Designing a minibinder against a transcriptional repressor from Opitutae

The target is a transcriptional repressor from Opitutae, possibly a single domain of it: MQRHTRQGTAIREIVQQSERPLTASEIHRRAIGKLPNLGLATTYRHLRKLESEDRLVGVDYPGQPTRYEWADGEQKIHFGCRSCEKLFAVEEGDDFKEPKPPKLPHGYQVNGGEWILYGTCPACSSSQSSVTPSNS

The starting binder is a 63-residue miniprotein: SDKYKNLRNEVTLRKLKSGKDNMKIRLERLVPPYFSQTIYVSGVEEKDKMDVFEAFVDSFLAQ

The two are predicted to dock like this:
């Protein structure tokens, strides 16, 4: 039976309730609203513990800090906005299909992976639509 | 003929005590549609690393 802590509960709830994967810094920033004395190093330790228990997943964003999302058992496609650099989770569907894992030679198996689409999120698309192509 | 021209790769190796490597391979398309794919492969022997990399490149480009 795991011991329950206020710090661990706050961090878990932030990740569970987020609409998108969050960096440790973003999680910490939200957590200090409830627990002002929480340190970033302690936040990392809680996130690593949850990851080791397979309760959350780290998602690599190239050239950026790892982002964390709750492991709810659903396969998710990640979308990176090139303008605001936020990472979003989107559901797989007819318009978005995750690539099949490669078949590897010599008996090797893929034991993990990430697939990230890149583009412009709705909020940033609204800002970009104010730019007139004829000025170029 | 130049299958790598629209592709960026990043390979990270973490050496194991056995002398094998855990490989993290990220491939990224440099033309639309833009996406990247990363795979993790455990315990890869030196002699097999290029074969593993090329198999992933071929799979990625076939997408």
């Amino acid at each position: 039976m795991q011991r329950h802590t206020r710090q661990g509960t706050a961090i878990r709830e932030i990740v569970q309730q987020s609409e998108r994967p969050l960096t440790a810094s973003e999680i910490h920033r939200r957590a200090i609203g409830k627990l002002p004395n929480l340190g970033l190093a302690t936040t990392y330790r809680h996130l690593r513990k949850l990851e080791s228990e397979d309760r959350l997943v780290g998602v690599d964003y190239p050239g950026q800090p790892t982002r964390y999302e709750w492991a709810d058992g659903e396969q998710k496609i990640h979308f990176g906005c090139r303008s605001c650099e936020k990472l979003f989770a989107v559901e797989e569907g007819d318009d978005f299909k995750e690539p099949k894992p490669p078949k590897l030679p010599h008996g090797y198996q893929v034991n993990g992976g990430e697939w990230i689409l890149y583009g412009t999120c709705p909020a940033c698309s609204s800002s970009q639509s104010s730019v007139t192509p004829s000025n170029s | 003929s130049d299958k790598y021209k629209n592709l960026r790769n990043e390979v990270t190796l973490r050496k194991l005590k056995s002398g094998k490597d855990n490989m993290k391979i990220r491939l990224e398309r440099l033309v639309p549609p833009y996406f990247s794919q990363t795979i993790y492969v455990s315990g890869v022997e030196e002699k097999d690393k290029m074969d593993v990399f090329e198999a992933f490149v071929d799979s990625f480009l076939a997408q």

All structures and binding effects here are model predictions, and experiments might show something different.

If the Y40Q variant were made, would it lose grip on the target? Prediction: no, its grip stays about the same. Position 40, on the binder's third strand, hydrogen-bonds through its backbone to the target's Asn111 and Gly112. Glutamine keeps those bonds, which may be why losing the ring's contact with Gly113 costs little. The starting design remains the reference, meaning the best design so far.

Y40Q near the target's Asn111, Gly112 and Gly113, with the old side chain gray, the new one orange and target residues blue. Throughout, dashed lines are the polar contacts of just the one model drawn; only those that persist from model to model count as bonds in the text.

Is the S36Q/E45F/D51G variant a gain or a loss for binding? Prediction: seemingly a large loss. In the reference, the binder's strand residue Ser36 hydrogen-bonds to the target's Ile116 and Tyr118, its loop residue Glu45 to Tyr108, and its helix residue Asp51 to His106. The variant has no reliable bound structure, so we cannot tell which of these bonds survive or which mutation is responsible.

==================================================

Please copy, without any change, the lines of the material from the first through the one containing "structure tokens, strides". Write nothing else.

Designing a minibinder against a transcriptional repressor from Opitutae

The target is a transcriptional repressor from Opitutae, possibly a single domain of it: MQRHTRQGTAIREIVQQSERPLTASEIHRRAIGKLPNLGLATTYRHLRKLESEDRLVGVDYPGQPTRYEWADGEQKIHFGCRSCEKLFAVEEGDDFKEPKPPKLPHGYQVNGGEWILYGTCPACSSSQSSVTPSNS

The starting binder is a 63-residue miniprotein: SDKYKNLRNEVTLRKLKSGKDNMKIRLERLVPPYFSQTIYVSGVEEKDKMDVFEAFVDSFLAQ

The two are predicted to dock like this:
């Protein structure tokens, strides 16, 4: 039976309730609203513990800090906005299909992976639509 | 003929005590549609690393 802590509960709830994967810094920033004395190093330790228990997943964003999302058992496609650099989770569907894992030679198996689409999120698309192509 | 021209790769190796490597391979398309794919492969022997990399490149480009 795991011991329950206020710090661990706050961090878990932030990740569970987020609409998108969050960096440790973003999680910490939200957590200090409830627990002002929480340190970033302690936040990392809680996130690593949850990851080791397979309760959350780290998602690599190239050239950026790892982002964390709750492991709810659903396969998710990640979308990176090139303008605001936020990472979003989107559901797989007819318009978005995750690539099949490669078949590897010599008996090797893929034991993990990430697939990230890149583009412009709705909020940033609204800002970009104010730019007139004829000025170029 | 130049299958790598629209592709960026990043390979990270973490050496194991056995002398094998855990490989993290990220491939990224440099033309639309833009996406990247990363795979993790455990315990890869030196002699097999290029074969593993090329198999992933071929799979990625076939997408």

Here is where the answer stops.